You’re standing barefoot on the sand and it’s almost uncomfortably warm. It’s grainy, not fine as sand you would find on a beach, and it massages your feet. It is all around you, orange-yellow in color, but it’s turning gray and getting colder because the hot sun is setting behind you. You notice how quiet it is. You don’t perceive any animals at the moment, and no vegetation. It is very dry. Everywhere the eye can see there’s just this hot sand. In the distance you can see rock formations, hills, mountains. As the sun is setting, its last rays hit those mountains and explode in color: not only brown and beige, but also all reds you could possibly imagine: maroon, mahogany, burgundy, red, magenta, and fiery orange. You look up and you see the sky above those mountains turning to an incredible, impossible, deep purple, the like you have never seen before.
This place is ancient, with a vast past to tell of, and close to no one to listen. This is an actual memory of a visit to a wondrous place, the Sinai Desert, located in the Middle East, Egypt’s Sinai Peninsula. But except maybe for the color of the sky, I think this is what Mars feels like, except the heat.
How long will it take for humans to get to Mars?
The question has been asked since the 1950’s, and there have been dozens of attempts to answer, in the form of detailed studies and proposals, written by scientists working for multiple governments, universities, and private organizations. There are many countries interested in the subject, but there were mainly US proposals including multiple by NASA, and multiple European (ESA) and Russian. The proposals address issues such as the logistics and route to get there and back, logistics for landing, number of people, length of stay, supplies and habitat, health and survival.
The first one published in 1952 proposed 10 spacecraft carrying 70 people each(!), and surface landing vehicles. Since then the proposals varied greatly. Some planned a direct visit, and 2-way trip. Of those some proposed the payload to include all supplies, others suggested propellants for the return trip should be manufactured on location from the Martian atmosphere, to reduce cost. A 1-way trip was proposed in 1998, later to be repeated and advocated by people such as Buzz Aldrin, the ‘2nd man on the moon’. Are there any volunteers?
Recent US policy is very positive.
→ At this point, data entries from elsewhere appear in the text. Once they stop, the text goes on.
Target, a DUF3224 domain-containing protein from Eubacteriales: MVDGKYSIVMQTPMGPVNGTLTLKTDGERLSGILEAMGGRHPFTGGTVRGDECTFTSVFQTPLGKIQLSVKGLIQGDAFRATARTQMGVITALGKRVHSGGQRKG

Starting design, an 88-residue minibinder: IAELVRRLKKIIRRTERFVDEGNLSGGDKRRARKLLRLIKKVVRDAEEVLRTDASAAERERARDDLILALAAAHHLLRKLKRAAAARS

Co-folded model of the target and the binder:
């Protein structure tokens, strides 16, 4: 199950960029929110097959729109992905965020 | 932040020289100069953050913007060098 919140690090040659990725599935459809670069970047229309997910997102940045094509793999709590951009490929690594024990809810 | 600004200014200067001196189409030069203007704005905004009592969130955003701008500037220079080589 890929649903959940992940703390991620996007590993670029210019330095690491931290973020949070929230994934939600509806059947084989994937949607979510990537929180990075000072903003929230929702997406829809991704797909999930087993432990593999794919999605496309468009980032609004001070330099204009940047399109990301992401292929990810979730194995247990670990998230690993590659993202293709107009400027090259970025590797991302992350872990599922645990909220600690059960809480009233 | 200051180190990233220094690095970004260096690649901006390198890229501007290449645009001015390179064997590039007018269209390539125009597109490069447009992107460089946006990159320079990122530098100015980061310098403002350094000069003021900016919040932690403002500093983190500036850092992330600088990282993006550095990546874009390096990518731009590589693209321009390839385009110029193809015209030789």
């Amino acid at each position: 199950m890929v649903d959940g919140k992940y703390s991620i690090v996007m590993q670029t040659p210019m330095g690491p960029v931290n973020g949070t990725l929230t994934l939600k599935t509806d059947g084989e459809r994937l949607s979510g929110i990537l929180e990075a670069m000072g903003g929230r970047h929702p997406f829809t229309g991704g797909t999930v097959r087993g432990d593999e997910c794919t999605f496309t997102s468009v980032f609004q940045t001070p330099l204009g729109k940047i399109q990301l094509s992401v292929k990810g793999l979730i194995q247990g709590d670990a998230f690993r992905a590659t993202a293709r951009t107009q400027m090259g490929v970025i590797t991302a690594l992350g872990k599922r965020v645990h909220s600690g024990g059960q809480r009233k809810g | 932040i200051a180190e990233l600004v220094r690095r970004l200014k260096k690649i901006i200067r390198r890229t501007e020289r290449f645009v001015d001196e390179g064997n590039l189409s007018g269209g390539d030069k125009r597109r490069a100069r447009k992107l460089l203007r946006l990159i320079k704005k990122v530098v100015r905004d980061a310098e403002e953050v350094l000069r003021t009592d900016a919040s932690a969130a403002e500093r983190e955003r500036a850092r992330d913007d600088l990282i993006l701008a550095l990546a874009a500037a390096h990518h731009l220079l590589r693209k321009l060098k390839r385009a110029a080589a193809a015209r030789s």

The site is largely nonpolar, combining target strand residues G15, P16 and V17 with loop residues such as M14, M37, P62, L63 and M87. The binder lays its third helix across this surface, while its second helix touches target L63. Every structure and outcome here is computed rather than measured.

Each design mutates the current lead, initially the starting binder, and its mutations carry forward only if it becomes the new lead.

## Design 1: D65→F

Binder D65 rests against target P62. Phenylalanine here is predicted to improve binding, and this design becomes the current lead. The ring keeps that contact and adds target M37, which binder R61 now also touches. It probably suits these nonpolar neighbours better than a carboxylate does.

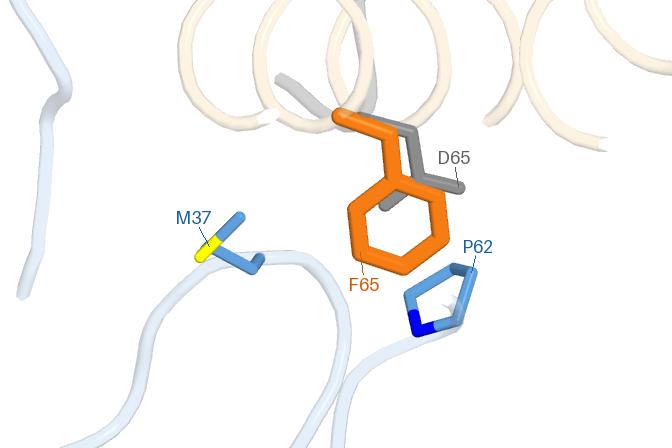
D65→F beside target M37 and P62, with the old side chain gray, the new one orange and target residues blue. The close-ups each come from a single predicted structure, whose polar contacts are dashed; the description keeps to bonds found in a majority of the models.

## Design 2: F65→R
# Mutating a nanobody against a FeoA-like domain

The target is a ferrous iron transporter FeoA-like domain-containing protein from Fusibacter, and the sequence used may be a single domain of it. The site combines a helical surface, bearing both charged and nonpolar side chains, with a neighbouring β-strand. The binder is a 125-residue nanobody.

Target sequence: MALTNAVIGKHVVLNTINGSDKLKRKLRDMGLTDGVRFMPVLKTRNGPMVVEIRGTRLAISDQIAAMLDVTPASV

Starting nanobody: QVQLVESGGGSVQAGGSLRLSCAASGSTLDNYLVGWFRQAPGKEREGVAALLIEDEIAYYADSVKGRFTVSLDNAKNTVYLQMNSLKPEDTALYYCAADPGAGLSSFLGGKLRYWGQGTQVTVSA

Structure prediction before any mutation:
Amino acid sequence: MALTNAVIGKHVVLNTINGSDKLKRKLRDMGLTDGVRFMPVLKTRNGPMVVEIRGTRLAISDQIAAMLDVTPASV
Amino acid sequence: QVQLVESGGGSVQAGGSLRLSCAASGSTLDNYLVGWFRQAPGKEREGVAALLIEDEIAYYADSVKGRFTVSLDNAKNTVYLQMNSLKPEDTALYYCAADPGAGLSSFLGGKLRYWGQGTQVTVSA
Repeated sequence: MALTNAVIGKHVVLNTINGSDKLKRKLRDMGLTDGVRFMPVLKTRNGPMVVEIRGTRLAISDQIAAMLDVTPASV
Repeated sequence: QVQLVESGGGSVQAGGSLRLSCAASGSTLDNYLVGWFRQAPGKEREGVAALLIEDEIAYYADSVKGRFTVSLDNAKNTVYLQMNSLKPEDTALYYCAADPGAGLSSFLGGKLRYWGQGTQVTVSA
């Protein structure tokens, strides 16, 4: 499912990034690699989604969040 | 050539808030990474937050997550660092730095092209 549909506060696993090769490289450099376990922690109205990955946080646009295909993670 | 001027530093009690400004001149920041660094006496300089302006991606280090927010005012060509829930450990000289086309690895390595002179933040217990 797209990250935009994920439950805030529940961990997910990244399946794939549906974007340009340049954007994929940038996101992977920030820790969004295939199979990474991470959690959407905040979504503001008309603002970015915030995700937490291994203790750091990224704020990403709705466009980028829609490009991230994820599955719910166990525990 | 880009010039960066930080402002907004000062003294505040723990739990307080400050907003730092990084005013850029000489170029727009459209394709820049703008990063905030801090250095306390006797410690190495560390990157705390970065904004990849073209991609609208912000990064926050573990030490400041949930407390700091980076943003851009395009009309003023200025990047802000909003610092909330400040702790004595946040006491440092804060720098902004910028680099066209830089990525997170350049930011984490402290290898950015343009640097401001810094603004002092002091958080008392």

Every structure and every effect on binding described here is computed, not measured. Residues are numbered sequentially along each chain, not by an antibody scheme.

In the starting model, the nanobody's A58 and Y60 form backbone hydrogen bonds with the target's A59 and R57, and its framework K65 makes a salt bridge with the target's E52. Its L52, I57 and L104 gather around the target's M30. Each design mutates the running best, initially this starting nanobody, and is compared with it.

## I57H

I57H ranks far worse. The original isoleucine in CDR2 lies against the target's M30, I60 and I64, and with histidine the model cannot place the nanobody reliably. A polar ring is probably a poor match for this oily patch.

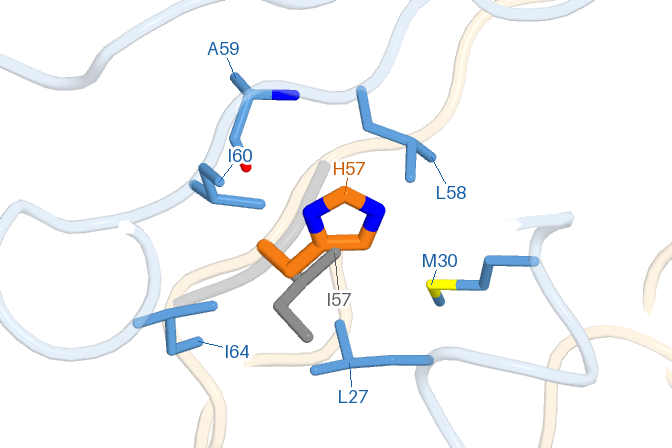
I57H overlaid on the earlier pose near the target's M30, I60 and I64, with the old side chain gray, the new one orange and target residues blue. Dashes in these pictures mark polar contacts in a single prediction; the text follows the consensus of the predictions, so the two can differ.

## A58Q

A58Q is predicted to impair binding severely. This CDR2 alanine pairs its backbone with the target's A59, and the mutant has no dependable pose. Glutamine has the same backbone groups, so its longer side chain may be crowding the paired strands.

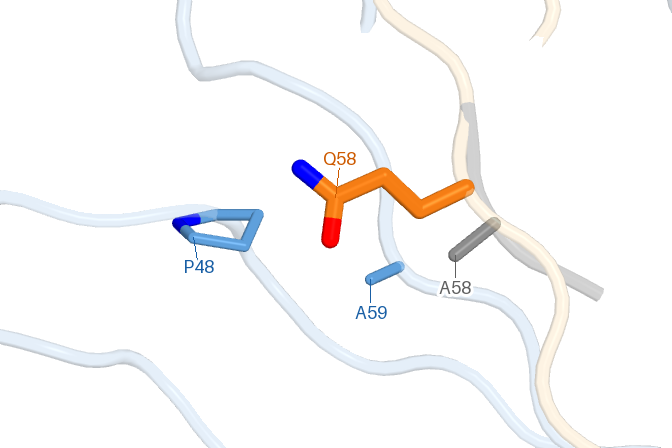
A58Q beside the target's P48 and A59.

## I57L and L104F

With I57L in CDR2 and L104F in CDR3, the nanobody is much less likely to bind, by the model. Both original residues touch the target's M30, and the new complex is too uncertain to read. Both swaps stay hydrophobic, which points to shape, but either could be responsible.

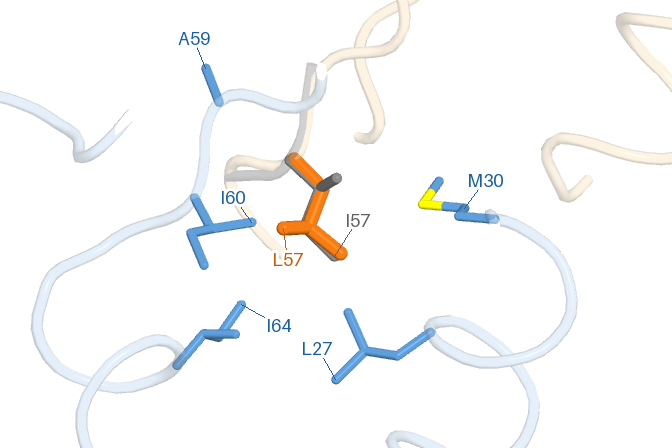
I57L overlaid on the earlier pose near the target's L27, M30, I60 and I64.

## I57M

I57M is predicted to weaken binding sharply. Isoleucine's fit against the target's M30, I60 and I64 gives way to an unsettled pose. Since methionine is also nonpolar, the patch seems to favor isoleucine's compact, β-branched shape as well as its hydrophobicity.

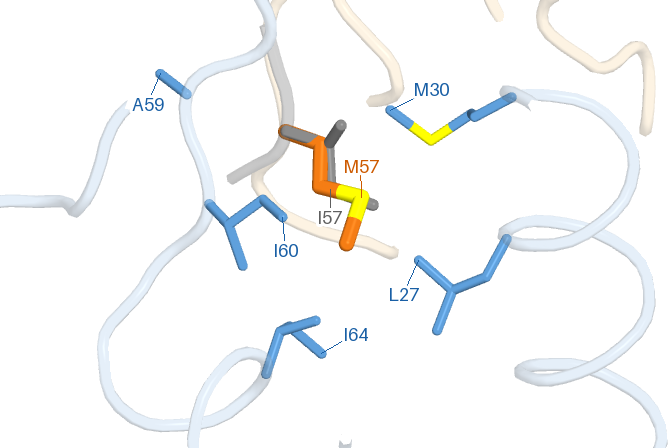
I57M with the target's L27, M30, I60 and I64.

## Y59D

George W. Bush endorsed manned space exploration in 2004, followed by hints from NASA of plans to launch to Mars from the moon. Current president Obama and the US Congress approved in 2010 a manned mission to Mars by 2030’s.
In 2000, Russians proposed an orbital mission to Mars, using a nuclear reactor to power an electric rocket engine. [We should do that right after the electric jet, proposed to ‘Tony Stark’ in Iron Man 2)]. Alternatively, chemical propulsion was proposed by NASA in 2009.

Mission to Mars photo http://thefilmtemple.blogspot.com
A 1991 international/French proposal suggested the spacecraft to have nuclear power and artificial gravity provided by rotation. This is a known model for a space station. The 2000 science fiction movie Mission to Mars (starring some of my very favorite actors!) featured such a vessel. That idea was likely borrowed from Stanley Kubrick’s 2001: A Space Odyssey.
Other private initiatives:
1998, The Mars Society– an international space advocacy non-profit organization, promoting human exploration and settlement of Mars. Supported by science fiction writer Kim Stanley Robinson and filmmaker James Cameron.
2008, MarsDrive – a non-profit organization that envisions “a spacefaring civilization”, is working on designs for permanent settlement of Mars titled ‘Mars for Less’.
2012, Mars One, a private Dutch project to settle Mars as a 1-way trip, is proposing to settle in multiple stages by 2023, using components from suppliers such as SpaceX, and financing it by making it a reality show. The audience will get to pick the astronauts…
2012, SpaceX – founded to “revolutionize space transportation and … make it possible for people to live on other planets”, is proposing a Mars landing as a 2018 NASA study mission to search for life, and long-term plans for settlement. The CEO Elon Musk was seen wearing the ‘Available to Help Populate Mars’ T-shirt, sold online at Space.com.
So what’s stopping us?
Aside from the enormous logistics and cost, and aside from health and survival issues that can all potentially be resolved, there is one problem for which we don’t yet have an answer, and I hope is considered very carefully by all public and private parties. We have not yet found life on Mars, but if it does exist, even as microorganisms, it can be devastated by human presence, or it can be transported to Earth and cause devastation here, against which our civilization and possibly all other life on Earth will be defenseless. This explains some of the proposals to explore Mars remotely from its moons or from orbit.